Een eindeloze weg, de afslag had niet later moeten komen. De stoplichten, waar ik even op adem kan komen. Weer optrekken voor het laatste stukje, nog even, het kan niet ver meer zijn. Naar rechts de straat in, hier moet het zijn. Nu stapvoets, op zoek naar nummer twintig.

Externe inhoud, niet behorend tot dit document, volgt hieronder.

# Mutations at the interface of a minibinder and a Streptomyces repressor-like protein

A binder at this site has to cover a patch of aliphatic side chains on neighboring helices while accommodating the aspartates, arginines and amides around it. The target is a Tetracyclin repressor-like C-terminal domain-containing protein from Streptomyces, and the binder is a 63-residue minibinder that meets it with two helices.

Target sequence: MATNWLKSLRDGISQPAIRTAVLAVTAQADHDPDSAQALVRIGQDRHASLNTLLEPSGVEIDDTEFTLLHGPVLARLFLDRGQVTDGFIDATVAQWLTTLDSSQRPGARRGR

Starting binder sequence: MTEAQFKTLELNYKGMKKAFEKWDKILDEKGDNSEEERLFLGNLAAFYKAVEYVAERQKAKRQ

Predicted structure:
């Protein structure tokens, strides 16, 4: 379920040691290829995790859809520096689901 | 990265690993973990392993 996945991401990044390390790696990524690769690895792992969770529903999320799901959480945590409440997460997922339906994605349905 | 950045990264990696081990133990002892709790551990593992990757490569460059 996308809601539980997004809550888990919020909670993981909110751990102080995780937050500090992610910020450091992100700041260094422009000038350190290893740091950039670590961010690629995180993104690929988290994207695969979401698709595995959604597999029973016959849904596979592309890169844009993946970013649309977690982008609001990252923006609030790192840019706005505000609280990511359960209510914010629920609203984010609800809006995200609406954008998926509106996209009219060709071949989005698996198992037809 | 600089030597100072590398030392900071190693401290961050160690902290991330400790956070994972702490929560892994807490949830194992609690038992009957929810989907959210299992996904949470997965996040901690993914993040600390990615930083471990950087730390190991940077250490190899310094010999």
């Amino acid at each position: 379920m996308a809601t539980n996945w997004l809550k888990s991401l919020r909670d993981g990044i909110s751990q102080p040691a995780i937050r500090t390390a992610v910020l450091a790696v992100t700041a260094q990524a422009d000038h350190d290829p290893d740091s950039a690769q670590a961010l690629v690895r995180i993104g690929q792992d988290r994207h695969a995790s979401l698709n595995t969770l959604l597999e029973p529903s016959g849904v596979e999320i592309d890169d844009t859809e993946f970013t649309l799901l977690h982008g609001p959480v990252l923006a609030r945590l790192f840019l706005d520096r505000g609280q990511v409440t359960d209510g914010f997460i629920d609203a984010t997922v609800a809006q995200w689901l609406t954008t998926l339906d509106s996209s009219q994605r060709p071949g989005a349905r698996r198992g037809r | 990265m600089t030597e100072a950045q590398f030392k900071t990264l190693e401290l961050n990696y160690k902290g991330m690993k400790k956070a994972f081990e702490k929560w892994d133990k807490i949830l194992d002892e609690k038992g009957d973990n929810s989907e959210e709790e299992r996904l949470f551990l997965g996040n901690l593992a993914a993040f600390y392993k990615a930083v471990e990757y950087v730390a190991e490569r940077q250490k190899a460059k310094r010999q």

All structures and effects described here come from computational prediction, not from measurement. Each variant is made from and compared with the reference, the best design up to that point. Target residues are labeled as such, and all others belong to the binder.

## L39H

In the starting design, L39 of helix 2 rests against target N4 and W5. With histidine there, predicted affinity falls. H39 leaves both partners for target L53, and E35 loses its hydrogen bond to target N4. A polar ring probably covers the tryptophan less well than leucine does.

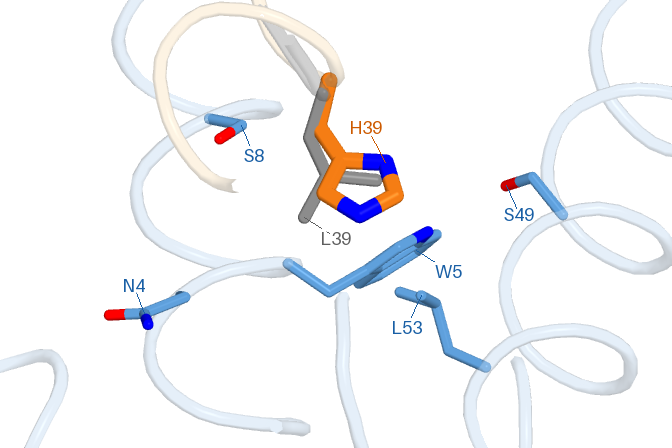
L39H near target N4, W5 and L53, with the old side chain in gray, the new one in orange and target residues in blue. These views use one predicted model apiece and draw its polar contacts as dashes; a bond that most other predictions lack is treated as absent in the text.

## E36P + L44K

En dan een enorme adrenalinestoot. Daar staat hij. Een man met een kruiwagen, in de stromende regen. Bewegingloos. Een druipende man met een druipende bril en een druipende kruiwagen. Wat doet hij hier in deze dreigende donkerte in deze drijfnatte straat?! Met het hart in mijn keel rijd ik door. Wat doe ík hier, ik lijk wel gek! ‘t Is de goden verzoeken om uitgerekend hier, op dit tijdstip, in dit weer, in het pikkedonker, in dit oord bij iemand aan te bellen om een paspop op te halen! Opeens besef ik dat het raar is dat een man juist in deze strenggelovige omgeving een pop in een kerstpakje aanbiedt. Pervers!

Dominantie

Ik bedwing de neiging om linea recta rechtsomkeert te maken. Kom op zeg, je bent toch voor de duvel niet bang! Jawel, jawel, zegt een piepstemmetje in mij. Nee joh, stel je niet aan, zegt een zware bas met de nodige dominantie. Hij krijgt de overhand, ik laat me niet kisten, zeg ik tegen mezelf.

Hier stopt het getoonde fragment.